Overcoming AI Implementation Challenges at the University of Michigan Health System – Healthcare AI Pioneers
Jesse chats with Dr. Andrew Wong, Research Fellow at the National Clinician Scholars Program Institute at the University of Michigan Institute for Healthcare Policy and Innovation and Clinical Instructor in the Department of Internal Medicine at the University of Michigan, and Dr. Mike Burns, Associate Professor of Anesthesiology and Associate Chief Medical Information Officer for AI at the University of Michigan. Together, they discuss what led Michigan to report on the underperformance of Epic’s sepsis prediction model, considerations for health systems as they look to set up a structure for AI governance, market diversity and competition in today’s clinical AI sector, the University of Michigan Health System’s AI workflow from model output to clinician decision support to measurable patient benefit, how model implementation can influence workflow, thresholds for healthcare AI models and acceptable trade-offs for clinicians, guardrails to prevent harm and what to monitor after go-live, and much more.
Headline
OpenAI publishes wish list for healthcare AI.
Resource Link
American Hospital Association releases a list of resources on AI and machine learning.
About Our Guests
Dr. Andrew Wong

Dr. Andrew Wong is a Research Fellow at the National Clinician Scholars Program Institute at the University of Michigan Institute for Healthcare Policy and Innovation and Clinical Instructor in the Department of Internal Medicine at the University of Michigan.

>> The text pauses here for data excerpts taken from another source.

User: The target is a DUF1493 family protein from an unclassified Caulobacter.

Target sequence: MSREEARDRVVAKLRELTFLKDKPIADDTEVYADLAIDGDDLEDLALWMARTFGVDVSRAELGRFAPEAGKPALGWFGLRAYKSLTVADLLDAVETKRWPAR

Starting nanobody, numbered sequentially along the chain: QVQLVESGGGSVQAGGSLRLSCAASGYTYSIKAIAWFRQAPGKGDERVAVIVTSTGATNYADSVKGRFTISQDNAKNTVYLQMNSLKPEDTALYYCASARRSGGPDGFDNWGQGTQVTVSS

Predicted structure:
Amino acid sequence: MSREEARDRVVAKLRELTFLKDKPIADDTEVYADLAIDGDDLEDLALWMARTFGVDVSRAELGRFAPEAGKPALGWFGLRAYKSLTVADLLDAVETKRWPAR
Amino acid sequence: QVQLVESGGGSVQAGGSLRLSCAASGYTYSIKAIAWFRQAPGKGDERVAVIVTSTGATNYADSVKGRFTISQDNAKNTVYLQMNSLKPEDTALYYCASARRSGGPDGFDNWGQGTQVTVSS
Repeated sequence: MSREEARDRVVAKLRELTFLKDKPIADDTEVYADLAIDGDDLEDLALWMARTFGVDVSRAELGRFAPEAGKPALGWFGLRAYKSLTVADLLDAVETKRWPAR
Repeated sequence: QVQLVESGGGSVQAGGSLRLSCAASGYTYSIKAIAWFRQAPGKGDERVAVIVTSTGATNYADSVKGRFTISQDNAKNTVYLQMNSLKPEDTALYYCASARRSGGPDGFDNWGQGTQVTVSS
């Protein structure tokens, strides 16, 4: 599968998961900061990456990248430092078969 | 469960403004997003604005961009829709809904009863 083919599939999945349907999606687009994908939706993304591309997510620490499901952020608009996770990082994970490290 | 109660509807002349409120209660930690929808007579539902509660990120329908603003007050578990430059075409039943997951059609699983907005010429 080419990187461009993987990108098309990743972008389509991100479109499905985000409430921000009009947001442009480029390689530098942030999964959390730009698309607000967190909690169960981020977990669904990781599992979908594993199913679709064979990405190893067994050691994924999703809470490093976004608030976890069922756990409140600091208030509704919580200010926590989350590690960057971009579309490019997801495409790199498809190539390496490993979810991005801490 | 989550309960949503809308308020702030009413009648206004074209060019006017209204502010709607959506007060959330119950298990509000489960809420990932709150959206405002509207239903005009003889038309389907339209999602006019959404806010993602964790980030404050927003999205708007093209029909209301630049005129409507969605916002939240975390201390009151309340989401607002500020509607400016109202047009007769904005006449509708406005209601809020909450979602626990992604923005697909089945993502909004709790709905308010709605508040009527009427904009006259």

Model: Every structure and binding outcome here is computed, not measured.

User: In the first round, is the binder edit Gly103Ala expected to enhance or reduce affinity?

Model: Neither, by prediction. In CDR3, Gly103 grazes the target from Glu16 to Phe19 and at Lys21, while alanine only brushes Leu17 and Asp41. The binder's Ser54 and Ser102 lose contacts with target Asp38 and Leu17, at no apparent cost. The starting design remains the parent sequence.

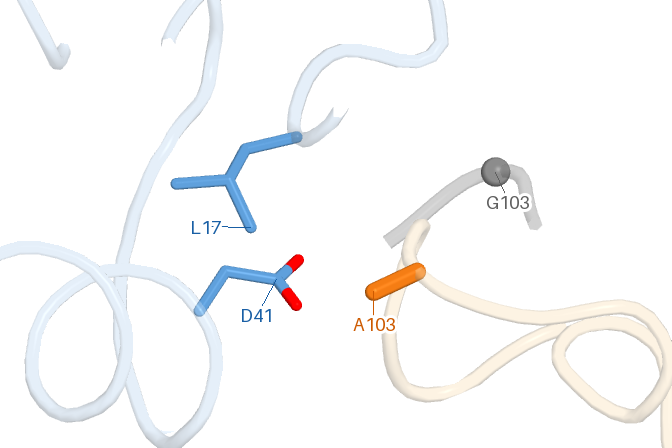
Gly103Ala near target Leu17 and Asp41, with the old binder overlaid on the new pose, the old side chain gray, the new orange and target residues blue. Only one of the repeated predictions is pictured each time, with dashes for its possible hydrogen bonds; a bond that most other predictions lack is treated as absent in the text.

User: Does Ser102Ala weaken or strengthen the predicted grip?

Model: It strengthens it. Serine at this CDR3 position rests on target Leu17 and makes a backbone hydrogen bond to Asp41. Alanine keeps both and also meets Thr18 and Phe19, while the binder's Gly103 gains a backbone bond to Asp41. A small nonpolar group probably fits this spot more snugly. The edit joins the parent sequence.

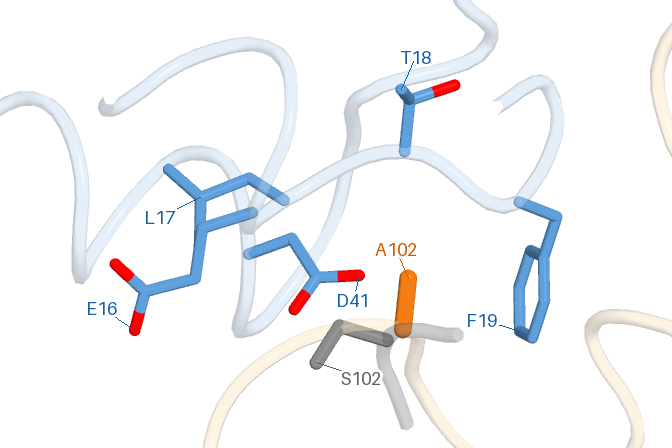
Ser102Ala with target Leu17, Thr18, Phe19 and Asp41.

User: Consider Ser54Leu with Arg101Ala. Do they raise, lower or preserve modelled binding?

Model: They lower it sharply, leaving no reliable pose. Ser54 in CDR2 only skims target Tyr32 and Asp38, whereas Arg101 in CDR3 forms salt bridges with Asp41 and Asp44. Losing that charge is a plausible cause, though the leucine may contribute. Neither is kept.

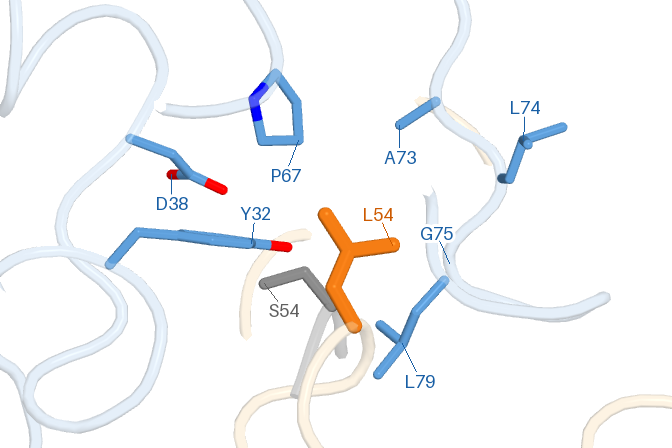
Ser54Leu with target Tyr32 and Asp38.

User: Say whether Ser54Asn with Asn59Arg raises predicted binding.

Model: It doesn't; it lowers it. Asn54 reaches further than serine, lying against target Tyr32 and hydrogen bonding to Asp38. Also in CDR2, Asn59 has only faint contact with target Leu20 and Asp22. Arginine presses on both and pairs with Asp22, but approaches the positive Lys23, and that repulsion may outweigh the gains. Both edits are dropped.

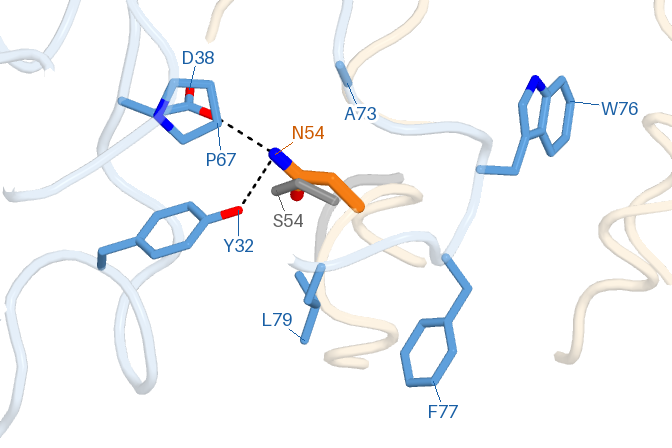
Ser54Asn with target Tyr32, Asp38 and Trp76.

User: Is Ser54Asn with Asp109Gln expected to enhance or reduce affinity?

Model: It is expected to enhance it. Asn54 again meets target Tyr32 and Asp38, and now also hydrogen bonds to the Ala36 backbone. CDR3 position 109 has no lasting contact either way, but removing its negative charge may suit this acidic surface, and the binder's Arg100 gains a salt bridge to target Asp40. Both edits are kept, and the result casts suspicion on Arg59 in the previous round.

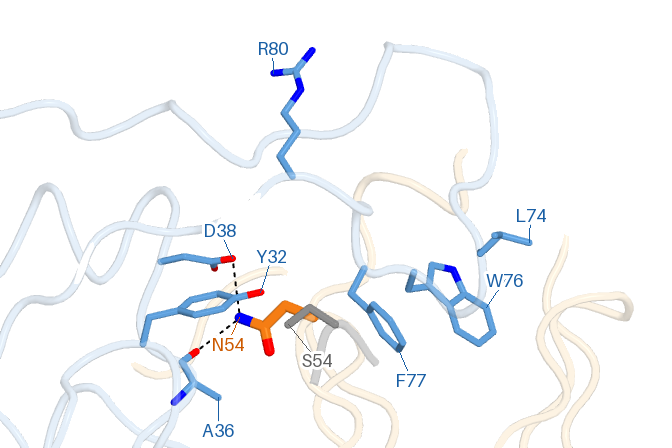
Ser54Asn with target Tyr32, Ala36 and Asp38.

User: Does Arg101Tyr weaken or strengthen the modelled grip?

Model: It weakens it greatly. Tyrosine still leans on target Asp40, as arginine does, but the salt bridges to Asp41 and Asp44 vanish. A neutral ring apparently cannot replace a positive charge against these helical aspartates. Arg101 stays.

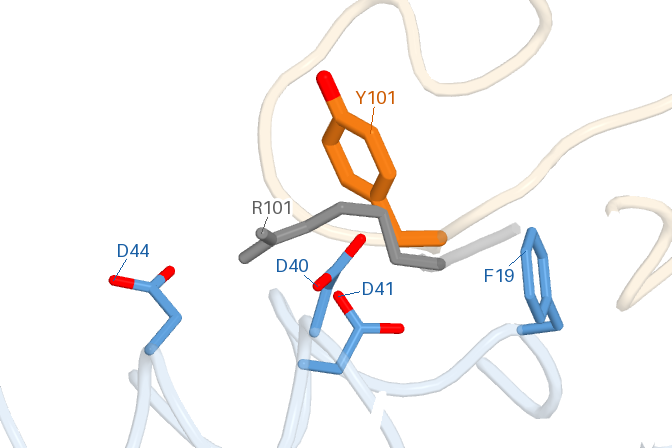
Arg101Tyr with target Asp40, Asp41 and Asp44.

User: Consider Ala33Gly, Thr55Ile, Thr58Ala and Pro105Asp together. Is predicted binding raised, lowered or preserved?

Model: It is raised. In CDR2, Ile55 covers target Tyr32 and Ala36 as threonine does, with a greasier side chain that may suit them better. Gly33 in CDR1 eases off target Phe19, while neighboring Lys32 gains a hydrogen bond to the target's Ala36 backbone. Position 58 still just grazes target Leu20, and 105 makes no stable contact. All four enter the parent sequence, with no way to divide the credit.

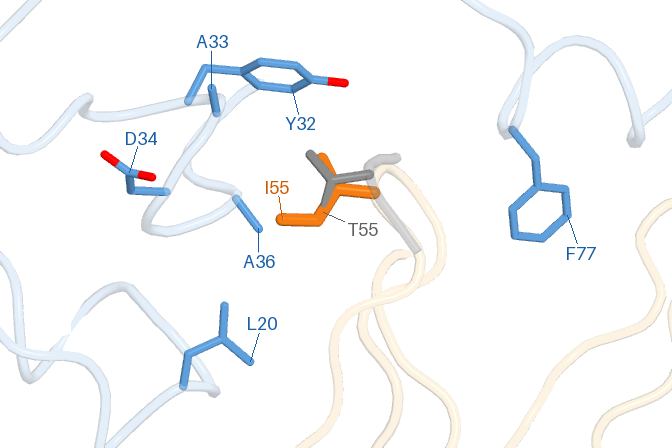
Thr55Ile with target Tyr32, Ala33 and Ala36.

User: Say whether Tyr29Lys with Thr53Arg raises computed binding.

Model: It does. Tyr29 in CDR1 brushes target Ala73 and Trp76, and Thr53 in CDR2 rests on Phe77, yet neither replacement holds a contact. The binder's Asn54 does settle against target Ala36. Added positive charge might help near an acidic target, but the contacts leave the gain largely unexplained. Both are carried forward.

Dr. Wong’s research applies AI and machine learning to solve problems in clinical practice, hospital operations, and medical education. His expertise in the development and validation of provider-facing AI tools to aid in clinical diagnosis and prognostication has been applied to sepsis prediction, delirium prevention, antibiotic stewardship, and more. His focus in post-implementation AI governance has sought to safely integrate clinical AI tools in an effective and equitable manner. His work has been nationally recognized and was recently cited in the White House Blueprint for an AI Bill of Rights.
Dr. Mike Burns

Dr. Michael Burns is an Assistant Professor of Anesthesiology and serves as the Assistant Director of Informatics and Data Analytics. Within Michigan Medicine, Dr. Burns serves as the Associate Chief Medical Informatics Officer (ACMIO) of Artificial Intelligence. He is the Chair of the Clinical Intelligence Committee (CIC), providing governance and support for AI tools (prediction models, machine learning models, and artificial intelligence algorithms) associated with clinical decision systems.
He also serves as Assistant Director for Implementation Operations within Precision Health, with goals to 1) develop fundamental social, medical, computational, and engineering science; 2) translate these basic science discoveries into promising treatments that are evaluated in partnership with Michigan Medicine patients and regional health systems; and 3) evaluate and increase the public health impact of effective therapies, working with community health systems, policy makers, and payers to implement these therapies nationally.
After completing his undergraduate degrees in Chemical Engineering and Microbiology at the University of Michigan in 2003, Dr. Burns received his PhD from University of Wisconsin in 2009 in Chemical and Biological Engineering. He then completed his medical training at the Feinberg School of Medicine at Northwestern University in 2012 before residency training in Anesthesiology and fellowship in Data Analytics and Informatics at the University of Michigan. He also completed an NIH T32 research fellowship sponsored by the Department of Anesthesiology at University of Michigan.